Но Таян не знал, на какую охоту едет большевик, и зачем ему столько собак, и где этот далекий остров в море. Да он и не думал об атом. Он никогда не думал о том, что было там, за линией горизонта. Что будет с ним, когда большевик приедет и заберет собак? Но и об этом он старался не думать. Он не голодал сейчас, и это уже было хорошо.
Наконец большевик приехал. Его звали Ушаковым. Он был среднего роста и хорошо улыбался.
Таян испуганно поджидал его подле упряжки собак. Озабоченно оглядывал свору. Понравится ли она начальнику? Не станет ли он ругать и бить Таяна за то, что собаки плохи? Русские купцы всегда кричат и дерутся, и мистер Томсон бил Кисимбо трубкой по лицу, и хозяин вельбота кричал на Таяна. Вероятно, человек, у которого много мяса, имеет силу и право кричать на человека, у которого мяса вовсе нет. И Таян испуганно ждал русского начальника, а плечи его дрожали, потому что среди многих богов, которые управляли судьбой Таяна, самыми могущественными были голод и страх.
Но большевик не закричал на Таяна и не ударил его. Он тихо улыбнулся и ему и собакам, а Деда потрепал по мохнатой морде; вожак упряжки ласково заурчал в ответ и лизнул сапоги пришельца.

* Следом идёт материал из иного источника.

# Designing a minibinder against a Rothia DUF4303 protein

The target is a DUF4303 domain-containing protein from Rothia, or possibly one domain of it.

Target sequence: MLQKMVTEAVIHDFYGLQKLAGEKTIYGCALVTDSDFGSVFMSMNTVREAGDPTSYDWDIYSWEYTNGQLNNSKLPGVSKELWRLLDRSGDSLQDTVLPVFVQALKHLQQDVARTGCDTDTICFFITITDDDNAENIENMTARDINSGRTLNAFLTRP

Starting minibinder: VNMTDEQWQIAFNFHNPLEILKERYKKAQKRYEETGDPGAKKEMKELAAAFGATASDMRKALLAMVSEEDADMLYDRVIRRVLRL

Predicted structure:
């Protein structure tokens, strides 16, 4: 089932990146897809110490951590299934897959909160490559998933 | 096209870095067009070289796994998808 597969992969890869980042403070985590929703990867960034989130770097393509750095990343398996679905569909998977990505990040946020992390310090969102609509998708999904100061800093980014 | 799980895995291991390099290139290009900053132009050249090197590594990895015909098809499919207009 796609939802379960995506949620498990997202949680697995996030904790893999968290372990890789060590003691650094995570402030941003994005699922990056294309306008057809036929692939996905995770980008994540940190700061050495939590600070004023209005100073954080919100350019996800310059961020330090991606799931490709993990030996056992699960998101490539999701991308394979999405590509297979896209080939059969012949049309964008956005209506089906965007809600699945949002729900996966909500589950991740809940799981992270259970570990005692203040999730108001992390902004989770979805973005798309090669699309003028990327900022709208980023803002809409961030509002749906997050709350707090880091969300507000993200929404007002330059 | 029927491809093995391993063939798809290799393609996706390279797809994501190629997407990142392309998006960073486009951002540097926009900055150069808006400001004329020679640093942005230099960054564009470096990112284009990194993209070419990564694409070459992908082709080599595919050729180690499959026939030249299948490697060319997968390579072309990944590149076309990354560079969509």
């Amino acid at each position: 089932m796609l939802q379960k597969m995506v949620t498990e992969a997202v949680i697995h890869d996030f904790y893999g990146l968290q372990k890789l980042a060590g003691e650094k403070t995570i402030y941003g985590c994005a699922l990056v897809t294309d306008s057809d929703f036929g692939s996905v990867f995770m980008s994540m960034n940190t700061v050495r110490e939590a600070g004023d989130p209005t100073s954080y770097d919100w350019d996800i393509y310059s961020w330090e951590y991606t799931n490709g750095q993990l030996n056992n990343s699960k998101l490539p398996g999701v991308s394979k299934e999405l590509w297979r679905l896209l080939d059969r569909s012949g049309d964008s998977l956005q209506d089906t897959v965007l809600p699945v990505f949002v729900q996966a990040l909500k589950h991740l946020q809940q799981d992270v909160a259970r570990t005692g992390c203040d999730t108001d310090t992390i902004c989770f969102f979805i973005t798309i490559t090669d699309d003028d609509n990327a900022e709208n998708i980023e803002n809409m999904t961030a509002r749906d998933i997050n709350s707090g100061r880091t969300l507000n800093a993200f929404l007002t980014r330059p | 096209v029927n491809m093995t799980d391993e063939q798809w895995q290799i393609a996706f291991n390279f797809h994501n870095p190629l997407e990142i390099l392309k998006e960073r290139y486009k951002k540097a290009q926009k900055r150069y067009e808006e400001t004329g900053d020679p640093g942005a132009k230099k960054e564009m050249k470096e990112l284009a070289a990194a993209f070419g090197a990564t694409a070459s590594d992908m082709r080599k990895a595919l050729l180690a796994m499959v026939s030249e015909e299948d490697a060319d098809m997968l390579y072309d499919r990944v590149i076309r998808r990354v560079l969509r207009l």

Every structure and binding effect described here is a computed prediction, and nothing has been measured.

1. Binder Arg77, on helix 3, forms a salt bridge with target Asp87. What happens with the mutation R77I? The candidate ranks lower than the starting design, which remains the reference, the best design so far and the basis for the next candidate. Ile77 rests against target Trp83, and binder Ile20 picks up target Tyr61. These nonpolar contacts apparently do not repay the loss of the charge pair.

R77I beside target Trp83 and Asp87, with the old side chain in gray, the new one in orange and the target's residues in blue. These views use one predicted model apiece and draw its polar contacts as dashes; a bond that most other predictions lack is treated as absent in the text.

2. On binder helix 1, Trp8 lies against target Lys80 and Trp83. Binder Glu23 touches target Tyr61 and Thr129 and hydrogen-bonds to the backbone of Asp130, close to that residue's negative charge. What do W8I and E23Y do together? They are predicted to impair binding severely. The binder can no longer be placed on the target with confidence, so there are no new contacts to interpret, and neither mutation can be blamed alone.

У Ушакова была добрая и властная рука, вожак лизнул и руку.
Из яранги в ярангу стал ходить Ушаков. Эскимосы и чукчи недоверчиво слушали его рассказы о далеком острове.
— Вы умираете здесь от голода, — говорил он. — Здесь мало зверя, и морж редок, и нерпа пуглива, и песец хитер. Хотите ехать на остров, где зверь не пуган? Вы будете всегда сыты.